[Stored data]

◇ ◇ ◇ ◇

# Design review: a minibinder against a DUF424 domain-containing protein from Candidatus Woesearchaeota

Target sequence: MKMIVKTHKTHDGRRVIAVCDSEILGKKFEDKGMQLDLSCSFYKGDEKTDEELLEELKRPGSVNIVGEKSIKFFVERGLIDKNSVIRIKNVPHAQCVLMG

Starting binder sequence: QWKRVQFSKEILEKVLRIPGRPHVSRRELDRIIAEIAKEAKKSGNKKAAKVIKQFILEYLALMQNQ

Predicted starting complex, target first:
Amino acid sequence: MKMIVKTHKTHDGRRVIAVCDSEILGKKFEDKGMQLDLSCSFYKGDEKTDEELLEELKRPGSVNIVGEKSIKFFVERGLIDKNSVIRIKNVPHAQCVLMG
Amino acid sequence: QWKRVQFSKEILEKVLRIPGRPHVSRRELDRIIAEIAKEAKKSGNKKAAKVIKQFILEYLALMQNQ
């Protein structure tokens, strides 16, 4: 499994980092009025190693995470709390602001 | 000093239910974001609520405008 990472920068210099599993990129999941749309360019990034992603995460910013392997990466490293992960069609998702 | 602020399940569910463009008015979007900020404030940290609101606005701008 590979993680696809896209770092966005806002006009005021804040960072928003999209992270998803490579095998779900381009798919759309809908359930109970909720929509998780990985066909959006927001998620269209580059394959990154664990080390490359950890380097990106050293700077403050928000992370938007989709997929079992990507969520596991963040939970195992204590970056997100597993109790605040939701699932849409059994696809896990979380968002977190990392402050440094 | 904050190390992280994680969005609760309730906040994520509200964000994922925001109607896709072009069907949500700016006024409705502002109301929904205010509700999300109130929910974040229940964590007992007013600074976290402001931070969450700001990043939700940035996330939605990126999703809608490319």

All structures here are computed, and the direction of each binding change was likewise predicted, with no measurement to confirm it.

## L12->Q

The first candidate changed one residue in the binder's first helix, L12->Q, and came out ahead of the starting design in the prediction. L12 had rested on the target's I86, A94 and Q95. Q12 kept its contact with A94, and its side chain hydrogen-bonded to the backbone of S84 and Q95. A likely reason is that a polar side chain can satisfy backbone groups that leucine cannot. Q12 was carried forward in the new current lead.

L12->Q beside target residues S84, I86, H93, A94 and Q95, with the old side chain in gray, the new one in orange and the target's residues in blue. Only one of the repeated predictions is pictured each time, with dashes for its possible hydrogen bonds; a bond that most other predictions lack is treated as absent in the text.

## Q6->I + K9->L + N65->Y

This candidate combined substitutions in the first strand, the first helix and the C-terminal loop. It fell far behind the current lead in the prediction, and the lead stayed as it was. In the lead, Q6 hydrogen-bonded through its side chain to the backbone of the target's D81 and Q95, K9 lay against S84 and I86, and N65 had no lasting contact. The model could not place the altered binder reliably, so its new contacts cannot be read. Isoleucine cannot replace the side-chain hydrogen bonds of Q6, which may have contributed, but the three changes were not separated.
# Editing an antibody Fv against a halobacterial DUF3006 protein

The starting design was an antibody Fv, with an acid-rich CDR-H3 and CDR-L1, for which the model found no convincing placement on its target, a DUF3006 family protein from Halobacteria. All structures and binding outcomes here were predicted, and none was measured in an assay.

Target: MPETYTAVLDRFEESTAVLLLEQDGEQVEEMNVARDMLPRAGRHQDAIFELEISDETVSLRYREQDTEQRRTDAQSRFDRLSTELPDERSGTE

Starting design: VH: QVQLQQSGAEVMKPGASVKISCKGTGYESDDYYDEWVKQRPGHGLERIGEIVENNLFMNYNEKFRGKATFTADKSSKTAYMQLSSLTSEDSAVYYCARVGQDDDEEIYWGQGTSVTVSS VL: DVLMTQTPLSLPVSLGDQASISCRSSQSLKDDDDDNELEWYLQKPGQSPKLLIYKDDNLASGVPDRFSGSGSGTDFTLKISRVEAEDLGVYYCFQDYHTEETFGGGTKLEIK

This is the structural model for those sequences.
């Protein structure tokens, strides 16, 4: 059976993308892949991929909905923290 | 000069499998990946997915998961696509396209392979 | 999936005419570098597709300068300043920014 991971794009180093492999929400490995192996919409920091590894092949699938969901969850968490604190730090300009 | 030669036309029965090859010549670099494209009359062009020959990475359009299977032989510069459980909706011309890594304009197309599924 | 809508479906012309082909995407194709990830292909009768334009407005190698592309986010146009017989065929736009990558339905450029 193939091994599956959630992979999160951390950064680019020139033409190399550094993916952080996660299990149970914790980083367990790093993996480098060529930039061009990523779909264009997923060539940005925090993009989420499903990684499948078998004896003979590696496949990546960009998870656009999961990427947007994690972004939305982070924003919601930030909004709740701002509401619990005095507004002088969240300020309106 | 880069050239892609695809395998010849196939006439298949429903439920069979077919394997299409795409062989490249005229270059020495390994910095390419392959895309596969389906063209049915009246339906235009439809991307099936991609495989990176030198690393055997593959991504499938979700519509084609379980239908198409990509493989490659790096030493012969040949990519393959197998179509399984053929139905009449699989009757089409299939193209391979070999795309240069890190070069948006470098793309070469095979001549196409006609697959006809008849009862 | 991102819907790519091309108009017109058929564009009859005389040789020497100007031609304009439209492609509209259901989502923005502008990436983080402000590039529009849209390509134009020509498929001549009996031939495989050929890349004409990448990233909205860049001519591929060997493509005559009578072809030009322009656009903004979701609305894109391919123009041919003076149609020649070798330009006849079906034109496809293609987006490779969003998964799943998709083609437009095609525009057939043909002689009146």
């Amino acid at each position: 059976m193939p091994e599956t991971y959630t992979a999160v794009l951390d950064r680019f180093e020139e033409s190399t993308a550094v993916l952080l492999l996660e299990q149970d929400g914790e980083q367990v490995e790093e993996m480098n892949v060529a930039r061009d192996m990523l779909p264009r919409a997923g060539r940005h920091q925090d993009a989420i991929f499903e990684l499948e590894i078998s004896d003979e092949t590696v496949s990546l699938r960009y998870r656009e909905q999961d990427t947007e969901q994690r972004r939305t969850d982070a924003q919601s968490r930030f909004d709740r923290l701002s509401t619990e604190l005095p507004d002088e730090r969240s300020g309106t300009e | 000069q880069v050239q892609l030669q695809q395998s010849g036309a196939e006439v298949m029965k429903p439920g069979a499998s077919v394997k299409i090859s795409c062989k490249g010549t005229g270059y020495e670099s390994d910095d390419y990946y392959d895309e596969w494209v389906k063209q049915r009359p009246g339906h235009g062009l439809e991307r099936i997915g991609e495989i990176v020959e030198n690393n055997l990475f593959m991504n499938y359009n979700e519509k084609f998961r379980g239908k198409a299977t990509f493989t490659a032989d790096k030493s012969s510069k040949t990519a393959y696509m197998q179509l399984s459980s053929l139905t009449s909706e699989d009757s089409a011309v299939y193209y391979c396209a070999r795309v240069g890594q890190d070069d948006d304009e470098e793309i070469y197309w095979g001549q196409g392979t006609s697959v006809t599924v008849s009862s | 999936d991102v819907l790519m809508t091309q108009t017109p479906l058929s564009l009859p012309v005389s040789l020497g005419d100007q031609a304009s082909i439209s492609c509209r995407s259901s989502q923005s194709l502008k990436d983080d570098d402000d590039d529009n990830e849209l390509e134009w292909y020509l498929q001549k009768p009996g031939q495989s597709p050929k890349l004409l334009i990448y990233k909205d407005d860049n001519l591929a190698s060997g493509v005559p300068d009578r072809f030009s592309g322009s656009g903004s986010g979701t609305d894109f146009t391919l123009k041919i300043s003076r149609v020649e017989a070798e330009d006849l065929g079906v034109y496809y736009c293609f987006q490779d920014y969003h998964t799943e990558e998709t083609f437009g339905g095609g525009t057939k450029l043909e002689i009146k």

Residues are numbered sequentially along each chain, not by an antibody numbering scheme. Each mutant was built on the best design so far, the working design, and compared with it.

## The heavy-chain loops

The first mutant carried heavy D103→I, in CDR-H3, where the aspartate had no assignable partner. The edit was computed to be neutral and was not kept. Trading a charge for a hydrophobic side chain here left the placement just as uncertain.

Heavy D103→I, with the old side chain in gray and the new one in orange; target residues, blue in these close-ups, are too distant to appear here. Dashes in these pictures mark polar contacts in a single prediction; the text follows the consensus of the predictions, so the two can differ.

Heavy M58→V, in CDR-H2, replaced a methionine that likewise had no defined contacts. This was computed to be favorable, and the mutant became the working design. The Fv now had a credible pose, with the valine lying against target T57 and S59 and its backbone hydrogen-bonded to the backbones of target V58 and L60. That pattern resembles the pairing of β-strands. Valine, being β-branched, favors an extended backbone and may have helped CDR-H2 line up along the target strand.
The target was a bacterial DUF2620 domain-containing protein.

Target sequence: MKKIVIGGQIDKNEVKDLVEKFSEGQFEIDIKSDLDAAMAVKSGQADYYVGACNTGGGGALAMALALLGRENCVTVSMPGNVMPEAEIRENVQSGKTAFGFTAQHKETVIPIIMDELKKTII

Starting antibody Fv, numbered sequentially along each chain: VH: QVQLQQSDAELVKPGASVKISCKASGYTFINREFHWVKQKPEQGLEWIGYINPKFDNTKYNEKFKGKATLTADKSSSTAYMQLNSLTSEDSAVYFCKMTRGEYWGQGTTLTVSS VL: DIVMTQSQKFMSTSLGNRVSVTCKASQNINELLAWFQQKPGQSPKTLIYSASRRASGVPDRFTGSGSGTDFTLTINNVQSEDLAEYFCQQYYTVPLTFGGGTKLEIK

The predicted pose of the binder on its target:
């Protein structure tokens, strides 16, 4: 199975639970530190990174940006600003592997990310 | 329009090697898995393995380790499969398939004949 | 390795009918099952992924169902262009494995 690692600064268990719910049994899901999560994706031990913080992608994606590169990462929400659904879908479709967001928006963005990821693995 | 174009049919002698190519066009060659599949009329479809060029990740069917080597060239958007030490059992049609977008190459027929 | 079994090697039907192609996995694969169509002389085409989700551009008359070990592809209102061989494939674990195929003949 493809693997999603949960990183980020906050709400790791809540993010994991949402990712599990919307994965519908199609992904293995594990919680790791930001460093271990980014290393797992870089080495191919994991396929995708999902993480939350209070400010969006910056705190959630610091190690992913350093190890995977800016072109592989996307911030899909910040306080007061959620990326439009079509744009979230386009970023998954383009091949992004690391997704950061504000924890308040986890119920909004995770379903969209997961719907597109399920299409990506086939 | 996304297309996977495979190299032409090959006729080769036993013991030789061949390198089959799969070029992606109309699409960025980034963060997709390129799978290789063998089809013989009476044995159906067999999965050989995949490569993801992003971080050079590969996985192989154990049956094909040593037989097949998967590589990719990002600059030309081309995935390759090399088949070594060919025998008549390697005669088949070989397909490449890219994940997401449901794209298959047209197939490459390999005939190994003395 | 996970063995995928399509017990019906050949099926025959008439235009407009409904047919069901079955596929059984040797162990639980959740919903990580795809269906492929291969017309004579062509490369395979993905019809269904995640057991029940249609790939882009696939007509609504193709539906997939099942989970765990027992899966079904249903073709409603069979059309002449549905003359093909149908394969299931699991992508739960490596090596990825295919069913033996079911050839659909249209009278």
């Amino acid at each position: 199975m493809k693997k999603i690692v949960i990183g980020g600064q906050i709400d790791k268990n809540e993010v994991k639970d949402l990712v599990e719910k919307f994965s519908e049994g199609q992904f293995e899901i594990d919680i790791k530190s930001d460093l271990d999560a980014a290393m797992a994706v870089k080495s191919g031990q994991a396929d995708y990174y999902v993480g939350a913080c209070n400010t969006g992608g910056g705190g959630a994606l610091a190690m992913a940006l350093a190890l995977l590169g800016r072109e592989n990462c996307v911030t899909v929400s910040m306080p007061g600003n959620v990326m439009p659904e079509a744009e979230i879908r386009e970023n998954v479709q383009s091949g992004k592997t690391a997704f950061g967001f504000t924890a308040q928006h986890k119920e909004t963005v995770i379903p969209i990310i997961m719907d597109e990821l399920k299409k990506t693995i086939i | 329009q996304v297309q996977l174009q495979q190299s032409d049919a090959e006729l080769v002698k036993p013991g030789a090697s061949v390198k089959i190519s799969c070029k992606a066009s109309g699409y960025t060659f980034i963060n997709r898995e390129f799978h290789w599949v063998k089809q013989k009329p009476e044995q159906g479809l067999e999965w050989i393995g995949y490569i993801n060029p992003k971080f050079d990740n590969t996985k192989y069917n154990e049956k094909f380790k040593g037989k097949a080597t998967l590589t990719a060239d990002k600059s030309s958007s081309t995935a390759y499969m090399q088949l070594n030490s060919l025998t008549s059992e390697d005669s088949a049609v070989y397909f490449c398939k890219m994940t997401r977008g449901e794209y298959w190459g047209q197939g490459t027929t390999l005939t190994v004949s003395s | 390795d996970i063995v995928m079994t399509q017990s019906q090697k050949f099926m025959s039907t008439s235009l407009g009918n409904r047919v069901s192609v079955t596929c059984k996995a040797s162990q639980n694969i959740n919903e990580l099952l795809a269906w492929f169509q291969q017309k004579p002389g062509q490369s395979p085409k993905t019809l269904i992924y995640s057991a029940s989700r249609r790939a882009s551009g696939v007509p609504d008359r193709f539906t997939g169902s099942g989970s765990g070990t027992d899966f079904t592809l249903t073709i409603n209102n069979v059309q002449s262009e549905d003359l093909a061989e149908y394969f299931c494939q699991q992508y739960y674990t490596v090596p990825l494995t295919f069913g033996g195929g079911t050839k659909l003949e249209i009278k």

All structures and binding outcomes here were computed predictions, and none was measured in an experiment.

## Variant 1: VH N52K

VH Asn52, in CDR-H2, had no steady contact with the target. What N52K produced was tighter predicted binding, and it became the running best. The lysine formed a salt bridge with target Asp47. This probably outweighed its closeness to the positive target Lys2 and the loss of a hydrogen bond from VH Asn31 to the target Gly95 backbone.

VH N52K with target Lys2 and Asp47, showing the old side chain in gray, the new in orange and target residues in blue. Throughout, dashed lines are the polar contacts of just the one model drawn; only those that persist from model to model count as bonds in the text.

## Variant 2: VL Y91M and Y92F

◇ ◇ ◇ ◇

Every line above that carries the string "measured" should be copied.

EXERCISE OUTPUT.
The starting design was an antibody Fv, with an acid-rich CDR-H3 and CDR-L1, for which the model found no convincing placement on its target, a DUF3006 family protein from Halobacteria. All structures and binding outcomes here were predicted, and none was measured in an assay.
All structures and binding outcomes here were computed predictions, and none was measured in an experiment.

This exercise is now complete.